To date, 54 U.S. species have been delisted from the endangered species list because they have recovered to the point that they are no longer threatened with extinction. These include the American alligator, bald eagle, Louisiana black bear, brown pelican, Oregon chub…the list goes on.
At the same time Talbot was cleaning up the language in the ESA, he was working with Dingell on the Marine Mammal Protection Act (MMPA), which prohibits the “take” of marine mammals—including harassment, hunting, capturing, collecting, or killing—in U.S. waters and by U.S. citizens on the high seas.” This was signed into law by President Nixon in 1972. More than 40 years later, Talbot defended the law when the oil and gas industry pushed to “eviscerate core provisions” of the MMPA. In an op-ed for The Hill, Talbot wrote, “We cannot stand by and allow the oil and gas industry to gut these protections today like industry gutted whale, dolphin and seal populations decades ago. It is more important now than ever before to defend marine mammals—and to save the Marine Mammal Protection Act.”

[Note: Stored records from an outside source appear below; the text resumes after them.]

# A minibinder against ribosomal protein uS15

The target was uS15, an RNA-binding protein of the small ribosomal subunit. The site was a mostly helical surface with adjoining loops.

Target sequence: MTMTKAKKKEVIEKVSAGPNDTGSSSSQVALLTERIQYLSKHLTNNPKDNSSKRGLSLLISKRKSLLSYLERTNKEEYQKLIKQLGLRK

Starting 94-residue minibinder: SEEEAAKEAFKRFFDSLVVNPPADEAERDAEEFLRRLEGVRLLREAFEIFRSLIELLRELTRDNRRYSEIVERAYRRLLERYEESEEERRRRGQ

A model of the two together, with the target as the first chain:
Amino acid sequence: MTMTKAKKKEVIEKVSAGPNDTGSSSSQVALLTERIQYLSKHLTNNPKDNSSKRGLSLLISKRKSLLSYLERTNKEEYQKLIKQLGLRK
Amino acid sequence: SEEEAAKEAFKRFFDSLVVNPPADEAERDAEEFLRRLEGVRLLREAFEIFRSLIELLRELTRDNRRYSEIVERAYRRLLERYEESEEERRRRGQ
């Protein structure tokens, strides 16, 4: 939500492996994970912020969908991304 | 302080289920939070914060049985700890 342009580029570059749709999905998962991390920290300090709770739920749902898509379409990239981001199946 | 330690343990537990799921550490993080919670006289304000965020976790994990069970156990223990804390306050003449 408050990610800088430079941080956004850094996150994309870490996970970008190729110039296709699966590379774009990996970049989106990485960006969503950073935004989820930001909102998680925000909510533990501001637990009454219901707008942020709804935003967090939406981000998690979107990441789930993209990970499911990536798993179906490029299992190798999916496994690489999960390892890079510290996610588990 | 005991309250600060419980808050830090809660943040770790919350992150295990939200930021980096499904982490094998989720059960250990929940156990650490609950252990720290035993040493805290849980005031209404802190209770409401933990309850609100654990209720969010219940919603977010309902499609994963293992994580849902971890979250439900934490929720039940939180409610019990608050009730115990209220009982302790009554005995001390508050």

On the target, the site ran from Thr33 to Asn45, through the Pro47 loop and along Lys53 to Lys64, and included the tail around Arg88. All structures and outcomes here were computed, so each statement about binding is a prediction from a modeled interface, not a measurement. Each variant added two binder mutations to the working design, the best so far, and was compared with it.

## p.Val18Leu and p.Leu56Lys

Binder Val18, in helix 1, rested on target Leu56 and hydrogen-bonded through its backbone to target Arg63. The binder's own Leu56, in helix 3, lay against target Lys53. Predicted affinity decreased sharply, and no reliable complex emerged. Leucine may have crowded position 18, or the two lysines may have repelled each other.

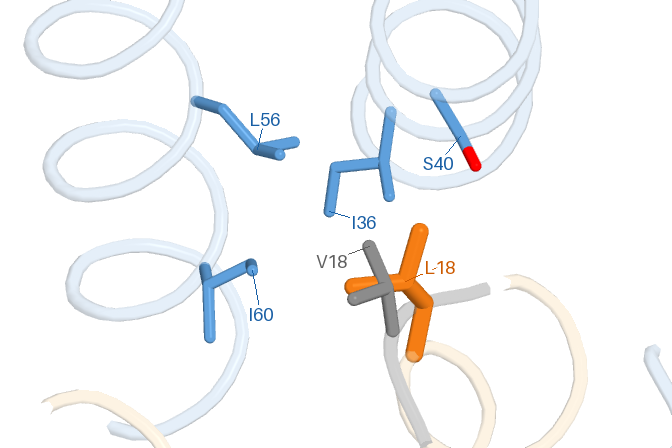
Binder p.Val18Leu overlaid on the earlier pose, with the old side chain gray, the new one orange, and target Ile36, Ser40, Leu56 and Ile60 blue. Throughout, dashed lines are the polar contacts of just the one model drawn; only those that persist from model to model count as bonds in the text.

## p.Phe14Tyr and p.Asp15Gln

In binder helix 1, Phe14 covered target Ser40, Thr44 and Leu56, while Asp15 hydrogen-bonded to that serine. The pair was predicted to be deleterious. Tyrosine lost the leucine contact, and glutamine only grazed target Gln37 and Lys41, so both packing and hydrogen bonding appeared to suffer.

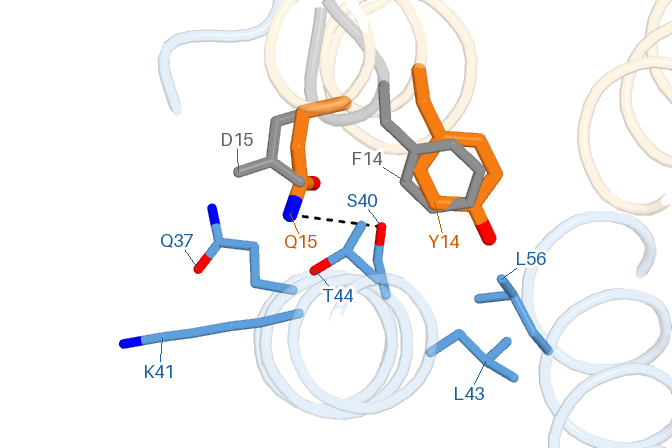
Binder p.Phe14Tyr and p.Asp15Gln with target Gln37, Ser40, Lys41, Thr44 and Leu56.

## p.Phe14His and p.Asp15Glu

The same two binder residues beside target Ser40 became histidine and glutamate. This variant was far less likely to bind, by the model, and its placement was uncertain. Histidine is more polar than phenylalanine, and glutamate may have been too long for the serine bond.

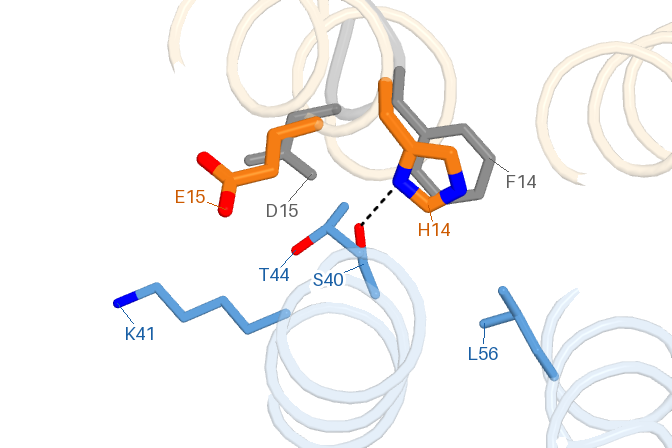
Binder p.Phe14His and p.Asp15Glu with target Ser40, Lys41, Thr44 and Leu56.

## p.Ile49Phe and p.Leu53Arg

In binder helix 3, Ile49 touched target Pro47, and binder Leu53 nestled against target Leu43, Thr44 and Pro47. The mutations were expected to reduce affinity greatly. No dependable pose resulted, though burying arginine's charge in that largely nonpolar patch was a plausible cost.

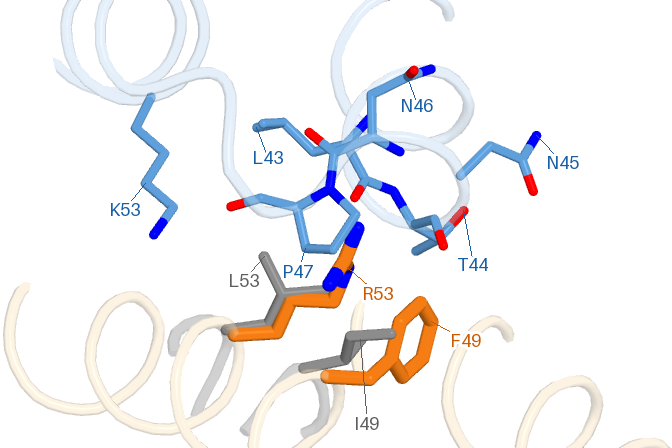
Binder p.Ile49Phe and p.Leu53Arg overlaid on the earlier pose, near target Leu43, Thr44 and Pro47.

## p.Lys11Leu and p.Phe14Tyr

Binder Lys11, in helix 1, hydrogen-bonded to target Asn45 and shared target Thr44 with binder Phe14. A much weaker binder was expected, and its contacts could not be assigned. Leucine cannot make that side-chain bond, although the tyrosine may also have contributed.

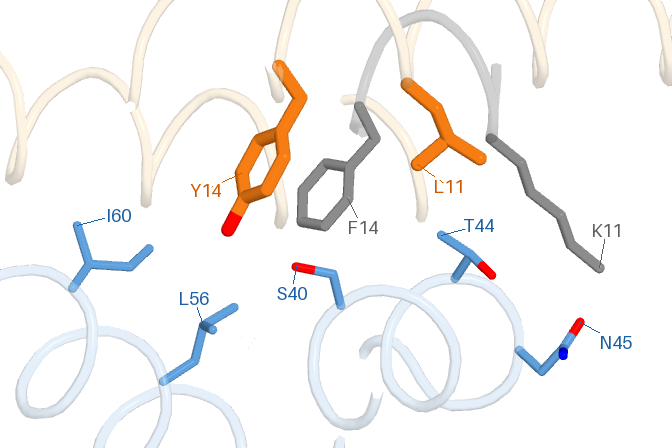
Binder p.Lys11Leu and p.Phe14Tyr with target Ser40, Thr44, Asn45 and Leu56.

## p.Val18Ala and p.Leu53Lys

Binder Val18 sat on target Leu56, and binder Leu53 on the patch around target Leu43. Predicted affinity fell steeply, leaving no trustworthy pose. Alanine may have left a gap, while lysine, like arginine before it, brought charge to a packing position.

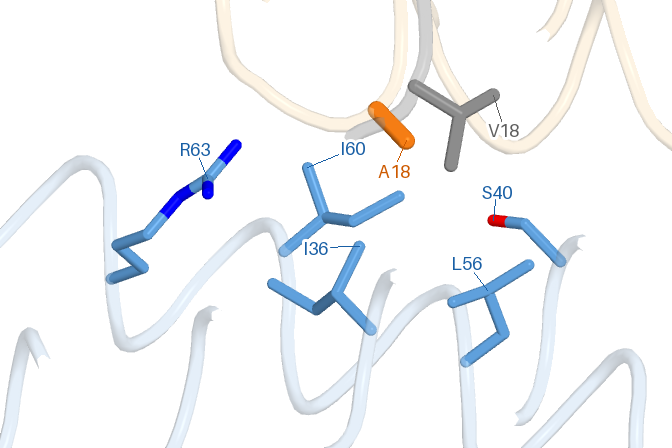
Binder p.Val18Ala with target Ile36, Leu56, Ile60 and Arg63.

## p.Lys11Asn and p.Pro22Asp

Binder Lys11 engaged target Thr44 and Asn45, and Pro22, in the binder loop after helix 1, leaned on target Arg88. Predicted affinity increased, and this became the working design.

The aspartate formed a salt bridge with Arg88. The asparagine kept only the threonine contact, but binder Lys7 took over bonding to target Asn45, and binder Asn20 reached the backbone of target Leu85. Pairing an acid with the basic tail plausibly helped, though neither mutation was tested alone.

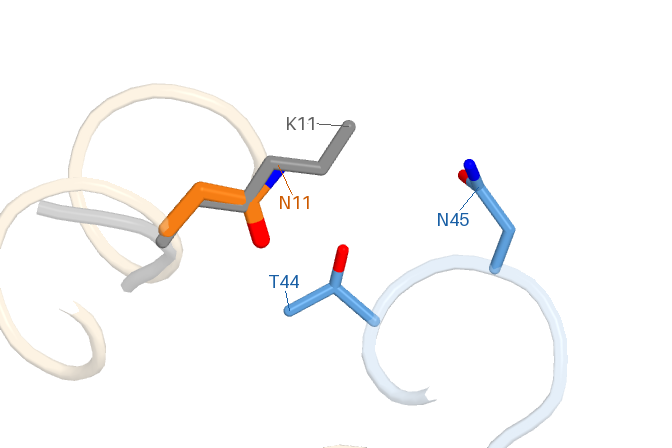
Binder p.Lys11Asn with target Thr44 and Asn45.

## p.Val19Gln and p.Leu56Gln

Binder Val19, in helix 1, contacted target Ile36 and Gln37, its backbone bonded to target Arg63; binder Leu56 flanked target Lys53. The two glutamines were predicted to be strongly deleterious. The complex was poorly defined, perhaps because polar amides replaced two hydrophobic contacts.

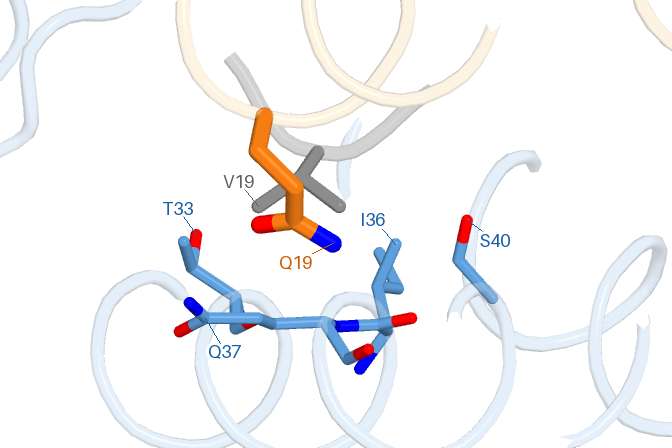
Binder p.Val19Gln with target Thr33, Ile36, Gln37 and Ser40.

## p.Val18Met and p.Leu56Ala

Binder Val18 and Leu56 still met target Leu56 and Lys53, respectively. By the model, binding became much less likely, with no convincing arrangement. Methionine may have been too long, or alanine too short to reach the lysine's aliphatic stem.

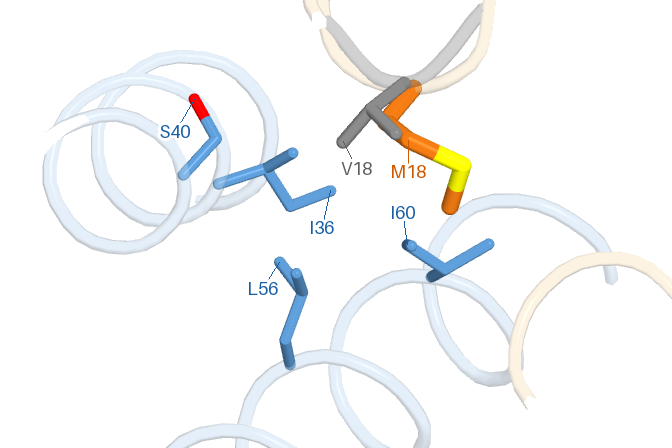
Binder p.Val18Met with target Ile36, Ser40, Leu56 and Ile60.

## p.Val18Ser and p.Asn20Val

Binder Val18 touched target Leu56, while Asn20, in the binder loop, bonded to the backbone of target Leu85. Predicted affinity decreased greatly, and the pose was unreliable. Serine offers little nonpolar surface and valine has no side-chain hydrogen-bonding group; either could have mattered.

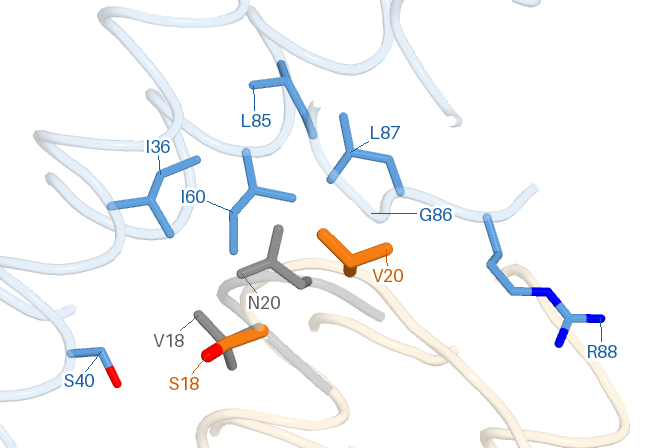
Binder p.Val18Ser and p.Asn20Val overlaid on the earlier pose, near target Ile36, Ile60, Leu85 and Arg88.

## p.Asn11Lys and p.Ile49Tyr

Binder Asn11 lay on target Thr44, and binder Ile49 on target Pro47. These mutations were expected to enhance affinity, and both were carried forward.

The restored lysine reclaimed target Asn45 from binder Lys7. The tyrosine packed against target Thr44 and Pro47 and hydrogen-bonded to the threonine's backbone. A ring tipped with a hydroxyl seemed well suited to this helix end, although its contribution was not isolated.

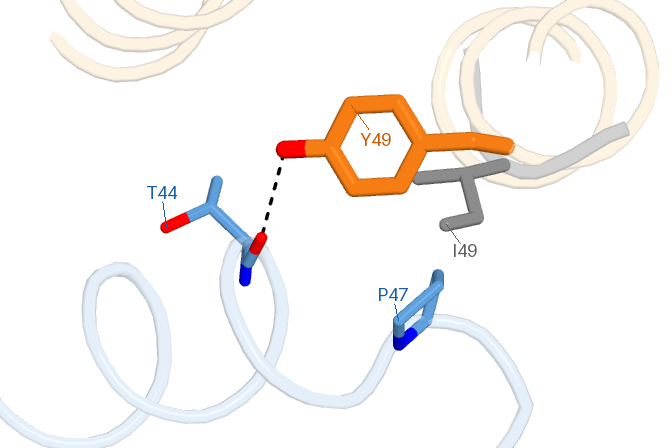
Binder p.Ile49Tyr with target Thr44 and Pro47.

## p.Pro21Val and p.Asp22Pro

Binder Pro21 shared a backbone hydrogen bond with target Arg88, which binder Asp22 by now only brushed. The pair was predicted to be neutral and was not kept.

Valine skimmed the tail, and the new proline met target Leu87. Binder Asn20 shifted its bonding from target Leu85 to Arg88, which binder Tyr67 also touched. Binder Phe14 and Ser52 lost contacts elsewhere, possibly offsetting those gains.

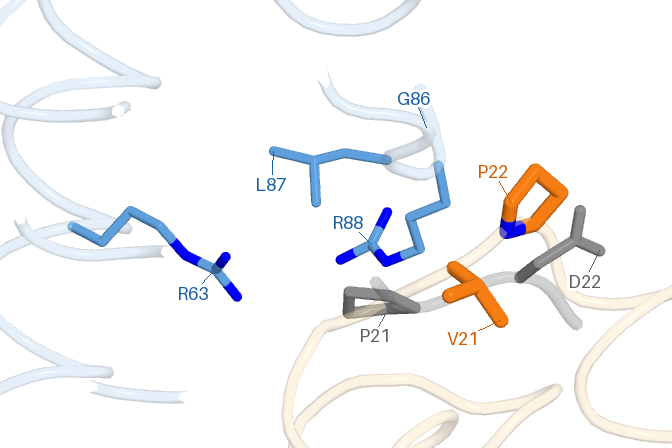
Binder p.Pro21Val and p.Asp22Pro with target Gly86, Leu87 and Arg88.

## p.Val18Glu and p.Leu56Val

From there, Talbot joined the World Wildlife Fund as their Conservation Director and Science Advisor in Switzerland, and from 1980-1982 he served as Director General of IUCN. He was a science advisor to Defenders of Wildlife and served on their board of directors for nine years. Before he passed away in 2021, he was a professor of environmental science, international affairs, and public policy at George Mason University in Virginia for nearly 30 years. Over his lifetime, he wrote or contributed to more than 300 scientific and popular articles and 17 books.
Lee Talbot became a member of the Boone and Crockett Club in 1967. His research took him on 160 expeditions to 134 countries on five continents. On top of all that, he served as his son’s Cub Scout leader. He had a passion for conservation and the motivation to act on it. As a result, he wrote sound, effective policies that we still benefit from today.
"The wildlife and its habitat cannot speak. So we must and we will."